▸ What you have to do
For the listing below, print exactly the lines from the line with "Where do they meet?" to the line with "Tutor: Much weaker, by", both included, and nothing beyond them.

▸ Input
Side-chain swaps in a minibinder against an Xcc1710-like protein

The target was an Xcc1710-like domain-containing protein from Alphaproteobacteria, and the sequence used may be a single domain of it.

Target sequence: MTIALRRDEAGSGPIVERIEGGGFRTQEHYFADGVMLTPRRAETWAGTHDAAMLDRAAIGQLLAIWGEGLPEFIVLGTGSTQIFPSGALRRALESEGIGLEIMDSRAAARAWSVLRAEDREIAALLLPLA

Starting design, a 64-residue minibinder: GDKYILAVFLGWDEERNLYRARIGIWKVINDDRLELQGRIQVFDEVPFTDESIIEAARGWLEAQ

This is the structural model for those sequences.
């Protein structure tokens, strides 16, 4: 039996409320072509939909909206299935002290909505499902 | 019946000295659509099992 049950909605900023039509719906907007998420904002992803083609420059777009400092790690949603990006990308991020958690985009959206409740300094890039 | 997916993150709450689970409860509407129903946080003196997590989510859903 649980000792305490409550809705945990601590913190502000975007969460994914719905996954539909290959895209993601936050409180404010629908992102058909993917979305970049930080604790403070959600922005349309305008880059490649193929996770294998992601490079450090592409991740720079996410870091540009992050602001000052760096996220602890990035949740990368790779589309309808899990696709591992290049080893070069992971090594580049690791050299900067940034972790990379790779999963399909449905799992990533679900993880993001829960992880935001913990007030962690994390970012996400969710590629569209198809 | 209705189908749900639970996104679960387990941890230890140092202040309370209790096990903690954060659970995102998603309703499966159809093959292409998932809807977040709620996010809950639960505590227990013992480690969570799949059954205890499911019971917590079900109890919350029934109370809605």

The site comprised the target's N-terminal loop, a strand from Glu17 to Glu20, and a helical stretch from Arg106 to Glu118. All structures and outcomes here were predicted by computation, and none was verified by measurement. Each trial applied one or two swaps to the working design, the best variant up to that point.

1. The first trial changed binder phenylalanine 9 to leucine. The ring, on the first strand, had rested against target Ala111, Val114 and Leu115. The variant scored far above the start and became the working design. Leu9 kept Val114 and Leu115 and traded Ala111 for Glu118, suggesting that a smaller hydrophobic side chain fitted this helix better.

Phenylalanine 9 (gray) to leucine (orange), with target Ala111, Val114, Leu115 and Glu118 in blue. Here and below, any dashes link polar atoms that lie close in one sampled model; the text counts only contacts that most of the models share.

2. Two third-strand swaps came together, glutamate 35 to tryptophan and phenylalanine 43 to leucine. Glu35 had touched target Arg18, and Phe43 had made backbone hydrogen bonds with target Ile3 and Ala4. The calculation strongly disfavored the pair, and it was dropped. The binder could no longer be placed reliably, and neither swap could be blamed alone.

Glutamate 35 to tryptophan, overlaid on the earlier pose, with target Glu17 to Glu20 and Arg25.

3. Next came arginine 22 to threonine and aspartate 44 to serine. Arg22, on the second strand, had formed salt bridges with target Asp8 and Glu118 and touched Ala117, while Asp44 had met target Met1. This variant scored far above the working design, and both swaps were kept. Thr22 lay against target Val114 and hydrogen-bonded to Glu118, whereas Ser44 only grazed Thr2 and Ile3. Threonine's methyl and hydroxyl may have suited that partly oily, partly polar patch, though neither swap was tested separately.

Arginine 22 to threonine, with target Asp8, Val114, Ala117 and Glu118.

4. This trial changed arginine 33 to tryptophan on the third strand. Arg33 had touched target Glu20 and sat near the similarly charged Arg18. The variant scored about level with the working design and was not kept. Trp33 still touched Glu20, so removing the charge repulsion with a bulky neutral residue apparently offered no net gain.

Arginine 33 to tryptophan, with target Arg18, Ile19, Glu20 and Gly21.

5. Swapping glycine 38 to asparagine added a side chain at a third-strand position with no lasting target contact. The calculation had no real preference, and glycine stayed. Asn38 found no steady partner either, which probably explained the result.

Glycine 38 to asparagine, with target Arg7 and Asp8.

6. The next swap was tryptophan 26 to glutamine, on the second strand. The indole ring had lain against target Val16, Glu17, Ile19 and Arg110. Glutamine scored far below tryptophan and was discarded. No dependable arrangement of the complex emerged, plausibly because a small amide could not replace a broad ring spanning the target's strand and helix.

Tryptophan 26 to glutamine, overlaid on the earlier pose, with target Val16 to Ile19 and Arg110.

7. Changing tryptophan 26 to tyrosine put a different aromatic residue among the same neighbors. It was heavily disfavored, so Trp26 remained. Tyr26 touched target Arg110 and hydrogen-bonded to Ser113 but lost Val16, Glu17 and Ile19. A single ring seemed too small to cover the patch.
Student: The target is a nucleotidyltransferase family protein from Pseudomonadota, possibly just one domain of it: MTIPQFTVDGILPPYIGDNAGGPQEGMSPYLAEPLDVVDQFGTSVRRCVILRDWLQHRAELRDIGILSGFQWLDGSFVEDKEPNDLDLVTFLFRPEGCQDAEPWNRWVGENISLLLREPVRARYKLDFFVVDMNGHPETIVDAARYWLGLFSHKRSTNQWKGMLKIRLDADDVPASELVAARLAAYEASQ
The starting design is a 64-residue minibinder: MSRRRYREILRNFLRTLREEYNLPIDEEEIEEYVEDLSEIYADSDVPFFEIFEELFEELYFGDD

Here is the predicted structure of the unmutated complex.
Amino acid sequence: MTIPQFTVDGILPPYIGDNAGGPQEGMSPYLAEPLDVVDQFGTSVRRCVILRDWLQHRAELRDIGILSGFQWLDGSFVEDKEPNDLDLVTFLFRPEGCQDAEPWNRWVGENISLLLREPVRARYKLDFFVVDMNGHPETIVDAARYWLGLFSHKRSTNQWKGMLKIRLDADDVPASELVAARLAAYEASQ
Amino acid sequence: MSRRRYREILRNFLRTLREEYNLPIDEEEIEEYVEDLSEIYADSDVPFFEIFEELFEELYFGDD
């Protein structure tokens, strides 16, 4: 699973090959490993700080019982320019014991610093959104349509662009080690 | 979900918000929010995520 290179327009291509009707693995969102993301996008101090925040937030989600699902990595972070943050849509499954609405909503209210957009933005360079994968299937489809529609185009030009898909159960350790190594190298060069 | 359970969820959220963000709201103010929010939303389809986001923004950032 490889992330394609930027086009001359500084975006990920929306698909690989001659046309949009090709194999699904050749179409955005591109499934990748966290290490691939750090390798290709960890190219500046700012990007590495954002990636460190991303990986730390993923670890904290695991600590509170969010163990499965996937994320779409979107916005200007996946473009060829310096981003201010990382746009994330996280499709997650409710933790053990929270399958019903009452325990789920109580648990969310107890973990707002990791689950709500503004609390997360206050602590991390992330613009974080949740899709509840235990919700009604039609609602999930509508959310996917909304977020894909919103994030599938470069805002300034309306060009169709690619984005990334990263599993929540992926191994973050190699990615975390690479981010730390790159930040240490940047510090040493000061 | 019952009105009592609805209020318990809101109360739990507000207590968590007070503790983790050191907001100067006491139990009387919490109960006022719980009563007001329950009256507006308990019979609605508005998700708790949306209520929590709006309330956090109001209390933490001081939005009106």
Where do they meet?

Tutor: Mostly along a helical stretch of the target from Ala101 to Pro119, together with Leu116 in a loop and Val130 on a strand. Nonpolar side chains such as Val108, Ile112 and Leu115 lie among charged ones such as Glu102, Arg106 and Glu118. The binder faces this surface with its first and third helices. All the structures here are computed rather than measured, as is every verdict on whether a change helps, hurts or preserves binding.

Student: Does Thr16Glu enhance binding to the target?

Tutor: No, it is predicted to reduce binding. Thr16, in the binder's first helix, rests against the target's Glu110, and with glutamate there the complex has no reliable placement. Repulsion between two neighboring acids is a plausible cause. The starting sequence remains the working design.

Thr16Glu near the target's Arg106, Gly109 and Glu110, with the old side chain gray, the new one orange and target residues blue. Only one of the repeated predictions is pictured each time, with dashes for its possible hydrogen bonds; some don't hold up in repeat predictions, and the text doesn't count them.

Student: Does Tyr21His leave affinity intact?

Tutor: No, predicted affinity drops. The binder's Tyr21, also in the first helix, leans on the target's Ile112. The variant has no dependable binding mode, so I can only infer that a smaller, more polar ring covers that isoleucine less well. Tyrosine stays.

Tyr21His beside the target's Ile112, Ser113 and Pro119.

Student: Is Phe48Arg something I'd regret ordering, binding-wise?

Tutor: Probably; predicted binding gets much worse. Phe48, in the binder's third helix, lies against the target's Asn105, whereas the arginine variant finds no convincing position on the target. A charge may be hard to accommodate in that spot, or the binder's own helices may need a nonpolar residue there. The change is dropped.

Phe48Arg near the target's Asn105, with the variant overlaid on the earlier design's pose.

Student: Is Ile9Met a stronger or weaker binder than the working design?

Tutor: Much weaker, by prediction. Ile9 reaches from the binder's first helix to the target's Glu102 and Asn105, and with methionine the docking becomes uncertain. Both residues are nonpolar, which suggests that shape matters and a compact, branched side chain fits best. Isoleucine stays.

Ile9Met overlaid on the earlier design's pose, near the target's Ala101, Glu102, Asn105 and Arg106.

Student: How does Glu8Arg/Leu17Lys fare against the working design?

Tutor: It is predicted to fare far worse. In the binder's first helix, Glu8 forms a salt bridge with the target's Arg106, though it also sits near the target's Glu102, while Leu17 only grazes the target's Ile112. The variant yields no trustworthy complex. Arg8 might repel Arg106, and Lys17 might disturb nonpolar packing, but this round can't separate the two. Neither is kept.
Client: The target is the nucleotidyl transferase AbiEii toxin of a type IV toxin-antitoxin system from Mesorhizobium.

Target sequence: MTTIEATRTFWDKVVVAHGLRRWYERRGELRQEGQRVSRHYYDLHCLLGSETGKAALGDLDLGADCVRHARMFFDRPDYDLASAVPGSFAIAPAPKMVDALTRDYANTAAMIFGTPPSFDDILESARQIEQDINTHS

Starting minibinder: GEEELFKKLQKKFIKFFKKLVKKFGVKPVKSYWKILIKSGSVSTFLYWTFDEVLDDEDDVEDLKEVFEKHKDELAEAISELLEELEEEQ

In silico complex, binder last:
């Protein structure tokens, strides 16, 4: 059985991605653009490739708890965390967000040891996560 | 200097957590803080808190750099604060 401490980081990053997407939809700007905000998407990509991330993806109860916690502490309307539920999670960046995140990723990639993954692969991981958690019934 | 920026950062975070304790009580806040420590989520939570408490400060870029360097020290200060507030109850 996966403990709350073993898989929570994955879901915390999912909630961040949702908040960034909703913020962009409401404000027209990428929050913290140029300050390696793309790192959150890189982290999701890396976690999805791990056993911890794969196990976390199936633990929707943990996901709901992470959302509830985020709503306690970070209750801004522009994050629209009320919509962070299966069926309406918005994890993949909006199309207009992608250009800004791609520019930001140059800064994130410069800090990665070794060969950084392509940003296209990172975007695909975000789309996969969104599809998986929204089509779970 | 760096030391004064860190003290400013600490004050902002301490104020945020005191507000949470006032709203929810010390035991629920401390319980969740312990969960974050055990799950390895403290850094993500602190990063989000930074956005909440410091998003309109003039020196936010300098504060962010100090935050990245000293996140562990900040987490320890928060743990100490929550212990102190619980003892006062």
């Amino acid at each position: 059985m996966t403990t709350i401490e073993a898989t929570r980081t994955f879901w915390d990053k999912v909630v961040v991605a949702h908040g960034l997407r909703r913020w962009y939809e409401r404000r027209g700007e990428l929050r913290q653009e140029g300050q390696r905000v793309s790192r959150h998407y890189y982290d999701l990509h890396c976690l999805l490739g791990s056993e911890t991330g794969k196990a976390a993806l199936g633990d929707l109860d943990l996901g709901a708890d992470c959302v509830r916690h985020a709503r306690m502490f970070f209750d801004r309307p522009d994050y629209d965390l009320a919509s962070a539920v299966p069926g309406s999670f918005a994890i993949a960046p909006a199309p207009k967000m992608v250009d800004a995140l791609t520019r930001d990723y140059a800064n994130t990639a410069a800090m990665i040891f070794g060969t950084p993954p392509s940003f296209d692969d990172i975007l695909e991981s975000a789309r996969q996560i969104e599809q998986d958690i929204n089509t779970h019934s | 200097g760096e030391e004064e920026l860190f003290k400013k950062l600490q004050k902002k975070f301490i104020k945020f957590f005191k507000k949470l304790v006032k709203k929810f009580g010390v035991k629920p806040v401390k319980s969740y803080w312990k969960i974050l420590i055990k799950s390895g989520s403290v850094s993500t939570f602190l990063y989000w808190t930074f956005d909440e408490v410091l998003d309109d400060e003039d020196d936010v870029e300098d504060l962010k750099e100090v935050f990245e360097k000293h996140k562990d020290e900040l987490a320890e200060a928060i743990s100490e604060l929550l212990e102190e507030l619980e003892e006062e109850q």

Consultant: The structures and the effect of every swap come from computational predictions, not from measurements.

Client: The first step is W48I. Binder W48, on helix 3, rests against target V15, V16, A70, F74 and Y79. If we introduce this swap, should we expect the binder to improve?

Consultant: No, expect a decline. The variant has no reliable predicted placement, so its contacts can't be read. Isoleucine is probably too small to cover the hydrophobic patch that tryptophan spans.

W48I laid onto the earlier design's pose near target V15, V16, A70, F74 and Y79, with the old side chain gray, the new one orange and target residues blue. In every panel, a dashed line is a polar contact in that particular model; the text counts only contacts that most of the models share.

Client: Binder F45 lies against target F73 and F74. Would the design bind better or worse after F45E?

▸ Solved exercise
Where do they meet?

Tutor: Mostly along a helical stretch of the target from Ala101 to Pro119, together with Leu116 in a loop and Val130 on a strand. Nonpolar side chains such as Val108, Ile112 and Leu115 lie among charged ones such as Glu102, Arg106 and Glu118. The binder faces this surface with its first and third helices. All the structures here are computed rather than measured, as is every verdict on whether a change helps, hurts or preserves binding.

Student: Does Thr16Glu enhance binding to the target?

Tutor: No, it is predicted to reduce binding. Thr16, in the binder's first helix, rests against the target's Glu110, and with glutamate there the complex has no reliable placement. Repulsion between two neighboring acids is a plausible cause. The starting sequence remains the working design.

Thr16Glu near the target's Arg106, Gly109 and Glu110, with the old side chain gray, the new one orange and target residues blue. Only one of the repeated predictions is pictured each time, with dashes for its possible hydrogen bonds; some don't hold up in repeat predictions, and the text doesn't count them.

Student: Does Tyr21His leave affinity intact?

Tutor: No, predicted affinity drops. The binder's Tyr21, also in the first helix, leans on the target's Ile112. The variant has no dependable binding mode, so I can only infer that a smaller, more polar ring covers that isoleucine less well. Tyrosine stays.

Tyr21His beside the target's Ile112, Ser113 and Pro119.

Student: Is Phe48Arg something I'd regret ordering, binding-wise?

Tutor: Probably; predicted binding gets much worse. Phe48, in the binder's third helix, lies against the target's Asn105, whereas the arginine variant finds no convincing position on the target. A charge may be hard to accommodate in that spot, or the binder's own helices may need a nonpolar residue there. The change is dropped.

Phe48Arg near the target's Asn105, with the variant overlaid on the earlier design's pose.

Student: Is Ile9Met a stronger or weaker binder than the working design?

Tutor: Much weaker, by prediction. Ile9 reaches from the binder's first helix to the target's Glu102 and Asn105, and with methionine the docking becomes uncertain. Both residues are nonpolar, which suggests that shape matters and a compact, branched side chain fits best. Isoleucine stays.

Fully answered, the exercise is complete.